Materials provided:
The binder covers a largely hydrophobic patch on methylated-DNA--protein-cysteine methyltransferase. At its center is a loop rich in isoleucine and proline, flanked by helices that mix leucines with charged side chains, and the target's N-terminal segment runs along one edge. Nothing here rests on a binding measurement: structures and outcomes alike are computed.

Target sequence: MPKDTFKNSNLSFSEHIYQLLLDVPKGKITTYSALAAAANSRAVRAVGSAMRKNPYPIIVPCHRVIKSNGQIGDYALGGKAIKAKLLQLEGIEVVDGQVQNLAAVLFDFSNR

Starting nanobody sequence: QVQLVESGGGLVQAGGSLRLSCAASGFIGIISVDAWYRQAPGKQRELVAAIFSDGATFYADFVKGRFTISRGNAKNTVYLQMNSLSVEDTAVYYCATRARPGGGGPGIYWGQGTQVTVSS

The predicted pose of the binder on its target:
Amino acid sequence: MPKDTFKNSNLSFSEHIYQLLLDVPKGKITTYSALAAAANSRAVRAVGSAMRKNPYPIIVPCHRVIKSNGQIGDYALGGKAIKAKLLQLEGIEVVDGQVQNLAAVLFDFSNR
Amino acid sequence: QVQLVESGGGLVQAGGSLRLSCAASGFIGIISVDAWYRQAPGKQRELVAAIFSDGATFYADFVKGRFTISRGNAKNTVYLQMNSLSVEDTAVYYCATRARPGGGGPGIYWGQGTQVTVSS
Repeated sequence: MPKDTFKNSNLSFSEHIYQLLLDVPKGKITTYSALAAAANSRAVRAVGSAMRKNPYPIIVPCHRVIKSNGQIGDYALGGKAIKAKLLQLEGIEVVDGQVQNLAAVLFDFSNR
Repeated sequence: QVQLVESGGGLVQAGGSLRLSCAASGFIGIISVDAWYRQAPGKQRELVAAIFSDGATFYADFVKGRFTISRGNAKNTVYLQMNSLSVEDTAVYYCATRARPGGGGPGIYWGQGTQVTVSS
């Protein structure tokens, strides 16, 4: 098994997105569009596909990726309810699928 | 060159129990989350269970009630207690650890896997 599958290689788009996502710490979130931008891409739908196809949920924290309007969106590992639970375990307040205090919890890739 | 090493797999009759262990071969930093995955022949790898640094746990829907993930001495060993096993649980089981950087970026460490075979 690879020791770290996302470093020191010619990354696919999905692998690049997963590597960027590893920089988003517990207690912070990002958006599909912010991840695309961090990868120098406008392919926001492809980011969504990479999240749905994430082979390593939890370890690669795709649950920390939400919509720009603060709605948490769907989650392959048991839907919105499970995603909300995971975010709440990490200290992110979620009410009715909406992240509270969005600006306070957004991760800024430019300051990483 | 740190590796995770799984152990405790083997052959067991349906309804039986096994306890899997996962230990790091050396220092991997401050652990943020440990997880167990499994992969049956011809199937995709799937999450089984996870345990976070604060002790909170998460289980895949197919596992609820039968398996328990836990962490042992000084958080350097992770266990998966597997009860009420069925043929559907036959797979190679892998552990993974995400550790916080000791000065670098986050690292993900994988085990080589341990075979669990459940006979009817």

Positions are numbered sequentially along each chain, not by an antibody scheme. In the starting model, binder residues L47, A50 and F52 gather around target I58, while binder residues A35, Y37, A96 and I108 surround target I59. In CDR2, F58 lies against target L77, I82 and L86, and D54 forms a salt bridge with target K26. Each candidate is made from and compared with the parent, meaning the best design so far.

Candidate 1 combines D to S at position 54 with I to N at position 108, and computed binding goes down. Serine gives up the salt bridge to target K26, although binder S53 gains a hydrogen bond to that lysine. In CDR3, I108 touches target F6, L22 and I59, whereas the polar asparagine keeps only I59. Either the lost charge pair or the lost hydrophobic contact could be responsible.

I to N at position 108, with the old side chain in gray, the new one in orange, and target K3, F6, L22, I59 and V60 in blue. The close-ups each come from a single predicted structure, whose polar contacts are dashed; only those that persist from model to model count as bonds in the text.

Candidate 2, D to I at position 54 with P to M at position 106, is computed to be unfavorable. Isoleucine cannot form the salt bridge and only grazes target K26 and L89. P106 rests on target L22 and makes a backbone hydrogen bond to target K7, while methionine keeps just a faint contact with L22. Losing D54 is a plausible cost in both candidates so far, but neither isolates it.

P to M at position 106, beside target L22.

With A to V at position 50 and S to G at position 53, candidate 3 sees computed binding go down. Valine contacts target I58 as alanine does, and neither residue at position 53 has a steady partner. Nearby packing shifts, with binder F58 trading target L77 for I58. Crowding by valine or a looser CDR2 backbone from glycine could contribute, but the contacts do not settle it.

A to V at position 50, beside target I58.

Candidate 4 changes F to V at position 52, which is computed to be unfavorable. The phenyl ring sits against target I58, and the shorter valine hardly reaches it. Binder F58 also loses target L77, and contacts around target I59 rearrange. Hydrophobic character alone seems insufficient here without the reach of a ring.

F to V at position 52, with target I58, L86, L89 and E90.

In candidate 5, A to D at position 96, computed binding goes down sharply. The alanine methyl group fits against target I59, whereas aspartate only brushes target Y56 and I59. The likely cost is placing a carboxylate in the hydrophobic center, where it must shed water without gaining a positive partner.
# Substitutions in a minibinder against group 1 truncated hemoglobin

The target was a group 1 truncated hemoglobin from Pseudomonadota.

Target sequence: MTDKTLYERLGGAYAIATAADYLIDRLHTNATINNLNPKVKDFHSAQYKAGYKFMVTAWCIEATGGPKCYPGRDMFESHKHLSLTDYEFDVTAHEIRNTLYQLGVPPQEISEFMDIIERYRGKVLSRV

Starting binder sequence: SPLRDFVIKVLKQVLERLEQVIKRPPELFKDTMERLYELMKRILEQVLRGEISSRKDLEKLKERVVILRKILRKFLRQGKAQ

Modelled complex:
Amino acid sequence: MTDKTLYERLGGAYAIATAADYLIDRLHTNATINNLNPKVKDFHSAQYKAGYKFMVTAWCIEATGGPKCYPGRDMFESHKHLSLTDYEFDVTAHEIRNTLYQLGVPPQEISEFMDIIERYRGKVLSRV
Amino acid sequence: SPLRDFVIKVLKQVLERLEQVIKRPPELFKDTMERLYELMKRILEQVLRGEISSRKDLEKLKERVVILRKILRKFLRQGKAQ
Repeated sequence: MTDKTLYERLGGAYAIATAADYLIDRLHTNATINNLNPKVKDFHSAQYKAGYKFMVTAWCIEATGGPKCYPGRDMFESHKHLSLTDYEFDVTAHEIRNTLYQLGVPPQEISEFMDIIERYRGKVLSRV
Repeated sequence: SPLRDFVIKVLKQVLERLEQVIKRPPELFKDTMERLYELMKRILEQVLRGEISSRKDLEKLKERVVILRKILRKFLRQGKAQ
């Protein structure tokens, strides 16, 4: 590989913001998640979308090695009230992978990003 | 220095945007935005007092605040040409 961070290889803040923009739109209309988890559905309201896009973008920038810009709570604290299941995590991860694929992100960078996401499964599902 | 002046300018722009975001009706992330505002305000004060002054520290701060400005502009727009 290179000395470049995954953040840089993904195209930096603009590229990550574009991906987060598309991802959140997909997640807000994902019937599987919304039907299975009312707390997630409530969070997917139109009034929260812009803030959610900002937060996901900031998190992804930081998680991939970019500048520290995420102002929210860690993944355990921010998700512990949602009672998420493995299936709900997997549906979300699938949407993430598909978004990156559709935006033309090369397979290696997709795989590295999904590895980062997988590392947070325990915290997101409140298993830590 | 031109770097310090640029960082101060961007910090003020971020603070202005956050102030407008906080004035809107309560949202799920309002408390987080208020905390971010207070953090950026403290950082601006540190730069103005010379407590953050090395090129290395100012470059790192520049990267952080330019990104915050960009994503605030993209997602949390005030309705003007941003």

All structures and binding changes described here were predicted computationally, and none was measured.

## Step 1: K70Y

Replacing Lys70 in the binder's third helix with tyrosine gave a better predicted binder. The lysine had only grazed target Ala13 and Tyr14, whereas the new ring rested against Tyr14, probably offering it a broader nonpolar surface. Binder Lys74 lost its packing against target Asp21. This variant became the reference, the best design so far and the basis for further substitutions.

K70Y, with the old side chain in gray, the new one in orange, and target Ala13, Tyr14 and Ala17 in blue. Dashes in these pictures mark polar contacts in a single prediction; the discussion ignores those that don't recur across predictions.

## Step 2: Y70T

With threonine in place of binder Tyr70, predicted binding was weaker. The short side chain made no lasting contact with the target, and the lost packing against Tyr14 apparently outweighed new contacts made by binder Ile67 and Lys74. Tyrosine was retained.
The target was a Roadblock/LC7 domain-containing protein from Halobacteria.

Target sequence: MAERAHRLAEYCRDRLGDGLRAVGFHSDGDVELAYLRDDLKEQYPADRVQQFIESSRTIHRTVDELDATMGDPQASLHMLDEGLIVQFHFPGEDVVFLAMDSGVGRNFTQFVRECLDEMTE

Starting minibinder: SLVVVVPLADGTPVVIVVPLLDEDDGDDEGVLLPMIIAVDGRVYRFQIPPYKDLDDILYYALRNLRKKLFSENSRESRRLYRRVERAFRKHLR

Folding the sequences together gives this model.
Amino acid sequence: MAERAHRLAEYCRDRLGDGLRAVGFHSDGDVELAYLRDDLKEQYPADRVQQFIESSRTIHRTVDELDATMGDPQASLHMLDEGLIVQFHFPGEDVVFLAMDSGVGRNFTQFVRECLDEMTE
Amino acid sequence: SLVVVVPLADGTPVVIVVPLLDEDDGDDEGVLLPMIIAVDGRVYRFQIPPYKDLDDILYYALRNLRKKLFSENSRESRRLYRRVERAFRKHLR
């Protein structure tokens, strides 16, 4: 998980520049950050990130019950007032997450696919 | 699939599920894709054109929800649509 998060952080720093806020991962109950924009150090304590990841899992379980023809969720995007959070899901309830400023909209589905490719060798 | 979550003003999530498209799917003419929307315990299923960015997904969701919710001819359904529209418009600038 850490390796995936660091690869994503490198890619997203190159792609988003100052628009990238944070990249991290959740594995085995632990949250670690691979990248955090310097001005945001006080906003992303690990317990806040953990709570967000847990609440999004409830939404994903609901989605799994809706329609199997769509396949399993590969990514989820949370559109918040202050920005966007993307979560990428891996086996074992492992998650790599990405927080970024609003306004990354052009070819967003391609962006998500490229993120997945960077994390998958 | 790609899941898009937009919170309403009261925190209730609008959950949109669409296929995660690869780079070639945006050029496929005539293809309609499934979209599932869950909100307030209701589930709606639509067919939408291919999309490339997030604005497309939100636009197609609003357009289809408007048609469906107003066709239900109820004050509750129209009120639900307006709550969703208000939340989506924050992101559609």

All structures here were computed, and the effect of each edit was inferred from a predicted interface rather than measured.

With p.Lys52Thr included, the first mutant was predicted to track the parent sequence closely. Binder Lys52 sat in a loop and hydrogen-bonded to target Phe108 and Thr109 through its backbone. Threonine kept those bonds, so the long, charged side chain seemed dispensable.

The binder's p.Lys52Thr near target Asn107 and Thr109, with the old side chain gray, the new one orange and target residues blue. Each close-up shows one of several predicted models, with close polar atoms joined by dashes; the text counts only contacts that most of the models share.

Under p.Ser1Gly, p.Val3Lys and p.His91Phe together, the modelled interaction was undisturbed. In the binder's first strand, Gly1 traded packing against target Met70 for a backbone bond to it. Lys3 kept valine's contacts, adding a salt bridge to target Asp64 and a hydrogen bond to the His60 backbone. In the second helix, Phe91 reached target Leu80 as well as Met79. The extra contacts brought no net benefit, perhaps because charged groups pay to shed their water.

Brief: Write out the lines above, starting at the line that contains "With p.Lys52Thr included, the" and ending with the final line, and nothing else; copy them exactly.

The completed task:
With p.Lys52Thr included, the first mutant was predicted to track the parent sequence closely. Binder Lys52 sat in a loop and hydrogen-bonded to target Phe108 and Thr109 through its backbone. Threonine kept those bonds, so the long, charged side chain seemed dispensable.

The binder's p.Lys52Thr near target Asn107 and Thr109, with the old side chain gray, the new one orange and target residues blue. Each close-up shows one of several predicted models, with close polar atoms joined by dashes; the text counts only contacts that most of the models share.

Under p.Ser1Gly, p.Val3Lys and p.His91Phe together, the modelled interaction was undisturbed. In the binder's first strand, Gly1 traded packing against target Met70 for a backbone bond to it. Lys3 kept valine's contacts, adding a salt bridge to target Asp64 and a hydrogen bond to the His60 backbone. In the second helix, Phe91 reached target Leu80 as well as Met79. The extra contacts brought no net benefit, perhaps because charged groups pay to shed their water.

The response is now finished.